Great wine and good food
Durres is all focused on the Adriatic Sea. Large harbor cranes along the coast are replaced by string of hotels. Great restaurants with casual atmosphere - it is not so bad to be here.
We were supposed to go in the village of Berat, located a hundred kilometers south of Tirana. This small town in the communist era served as a museum of Albanian history, with preserved medieval churches and mosques. However, we gave up due to the extremely poor conditions of Albanian roads and rain that was falling relentlessly those days. Those rainy days we acquainted restaurants and were pleasantly surprised.
Great wine, good food and all for a small price. Although the quality varies greatly, we were repeatedly delighted with the ratio of quality and price.
Visiting Albania responded to our questione, how does this completely closed and isolated country look like today? It`s hard to realize that this country located in the heart of Europe is so different from the old EU members Greece and Italy, which surround Albania. But precisely because it is so different and yet so close, we were pleased with our visit to this unusual country.
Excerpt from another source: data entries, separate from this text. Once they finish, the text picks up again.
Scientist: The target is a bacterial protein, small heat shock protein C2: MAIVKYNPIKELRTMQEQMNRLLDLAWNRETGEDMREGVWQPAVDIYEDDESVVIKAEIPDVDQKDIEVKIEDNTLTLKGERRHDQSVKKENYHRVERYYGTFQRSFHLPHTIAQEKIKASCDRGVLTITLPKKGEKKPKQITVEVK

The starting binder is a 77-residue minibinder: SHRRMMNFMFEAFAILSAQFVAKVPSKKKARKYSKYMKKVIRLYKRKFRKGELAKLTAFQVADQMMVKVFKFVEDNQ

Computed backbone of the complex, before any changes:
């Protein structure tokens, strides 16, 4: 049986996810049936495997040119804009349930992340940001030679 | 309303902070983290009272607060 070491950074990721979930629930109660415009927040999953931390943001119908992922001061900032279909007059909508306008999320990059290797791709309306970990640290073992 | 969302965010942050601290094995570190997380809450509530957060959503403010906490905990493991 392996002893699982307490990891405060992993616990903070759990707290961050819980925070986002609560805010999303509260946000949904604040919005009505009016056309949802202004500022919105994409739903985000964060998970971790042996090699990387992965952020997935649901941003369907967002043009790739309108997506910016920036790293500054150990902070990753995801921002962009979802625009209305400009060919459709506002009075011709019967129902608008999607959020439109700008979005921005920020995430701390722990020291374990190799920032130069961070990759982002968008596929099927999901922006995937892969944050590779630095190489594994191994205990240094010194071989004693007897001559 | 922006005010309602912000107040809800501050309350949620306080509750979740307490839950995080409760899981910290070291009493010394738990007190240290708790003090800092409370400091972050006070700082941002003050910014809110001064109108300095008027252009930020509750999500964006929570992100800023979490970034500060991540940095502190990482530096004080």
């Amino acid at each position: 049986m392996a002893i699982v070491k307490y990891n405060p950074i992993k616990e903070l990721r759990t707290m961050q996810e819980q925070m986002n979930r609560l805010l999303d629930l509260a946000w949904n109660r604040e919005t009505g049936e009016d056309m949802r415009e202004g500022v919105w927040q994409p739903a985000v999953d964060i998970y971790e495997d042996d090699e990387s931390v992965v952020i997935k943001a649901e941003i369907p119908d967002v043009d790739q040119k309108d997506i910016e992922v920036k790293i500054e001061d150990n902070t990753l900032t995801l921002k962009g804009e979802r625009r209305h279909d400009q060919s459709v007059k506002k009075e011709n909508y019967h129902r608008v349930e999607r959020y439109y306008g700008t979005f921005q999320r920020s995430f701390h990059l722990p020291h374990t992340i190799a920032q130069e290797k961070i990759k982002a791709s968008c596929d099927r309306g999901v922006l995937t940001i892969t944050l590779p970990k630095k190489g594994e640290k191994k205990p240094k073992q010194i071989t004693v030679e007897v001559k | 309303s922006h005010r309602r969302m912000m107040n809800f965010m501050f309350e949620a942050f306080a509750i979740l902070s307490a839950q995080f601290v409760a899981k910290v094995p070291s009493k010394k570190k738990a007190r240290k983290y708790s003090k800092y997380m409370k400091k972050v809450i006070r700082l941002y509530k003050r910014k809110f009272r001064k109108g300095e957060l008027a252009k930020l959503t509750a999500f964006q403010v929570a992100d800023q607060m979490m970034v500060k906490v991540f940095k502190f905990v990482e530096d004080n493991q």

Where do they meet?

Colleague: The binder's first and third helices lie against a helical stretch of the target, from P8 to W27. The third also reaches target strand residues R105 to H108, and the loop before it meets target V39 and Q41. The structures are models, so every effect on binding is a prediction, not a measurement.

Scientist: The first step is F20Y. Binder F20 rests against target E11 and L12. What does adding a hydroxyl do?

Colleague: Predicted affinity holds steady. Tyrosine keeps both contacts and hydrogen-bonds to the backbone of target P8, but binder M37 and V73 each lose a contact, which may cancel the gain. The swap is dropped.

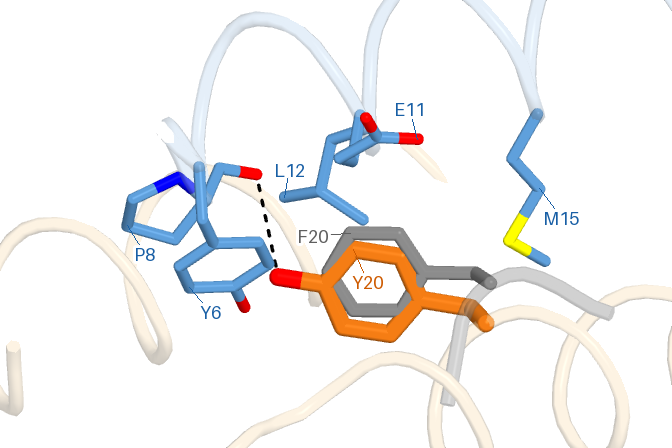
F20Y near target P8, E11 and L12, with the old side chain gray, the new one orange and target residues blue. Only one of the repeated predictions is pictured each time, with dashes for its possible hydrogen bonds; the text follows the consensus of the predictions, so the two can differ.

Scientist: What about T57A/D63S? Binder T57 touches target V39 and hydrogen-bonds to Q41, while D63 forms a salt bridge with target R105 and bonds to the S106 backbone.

Crazy ideas of Albanian drivers
During communism, cars were a privilege of party officials and "ordinary" sat behind the wheel just fifteen years ago. To make matters worse, the anarchy into which the country was plunged into poured a huge river of stolen cars from all over Europe, and all are mostly Mercedes cars. Bad drivers in fast cars are a terrible combination. The only logical driver`s "strategy" is the ultimate defensive driving. Each curve is a danger, becouse someone from the opposite direction might cut the turn. In the city traffic is even more difficult, because the rules are almost non-existent. Traffic in Tirana is very stressful, but also slow and frustrating. Delays are everyday. A happy side of Albanian traffic are ideas that come to Albanian drivers, which do not exist nowhere in Europe. For example, the roof of a Mercedes holds two huge sofas that significantly exceed the width of the car. There are all sorts of cobbled chariot and tricycles, which are completely illogical and ridiculous traffic solutions. However, the driver in Albania feels most comfortable when he parks his car and continues to travel on foot.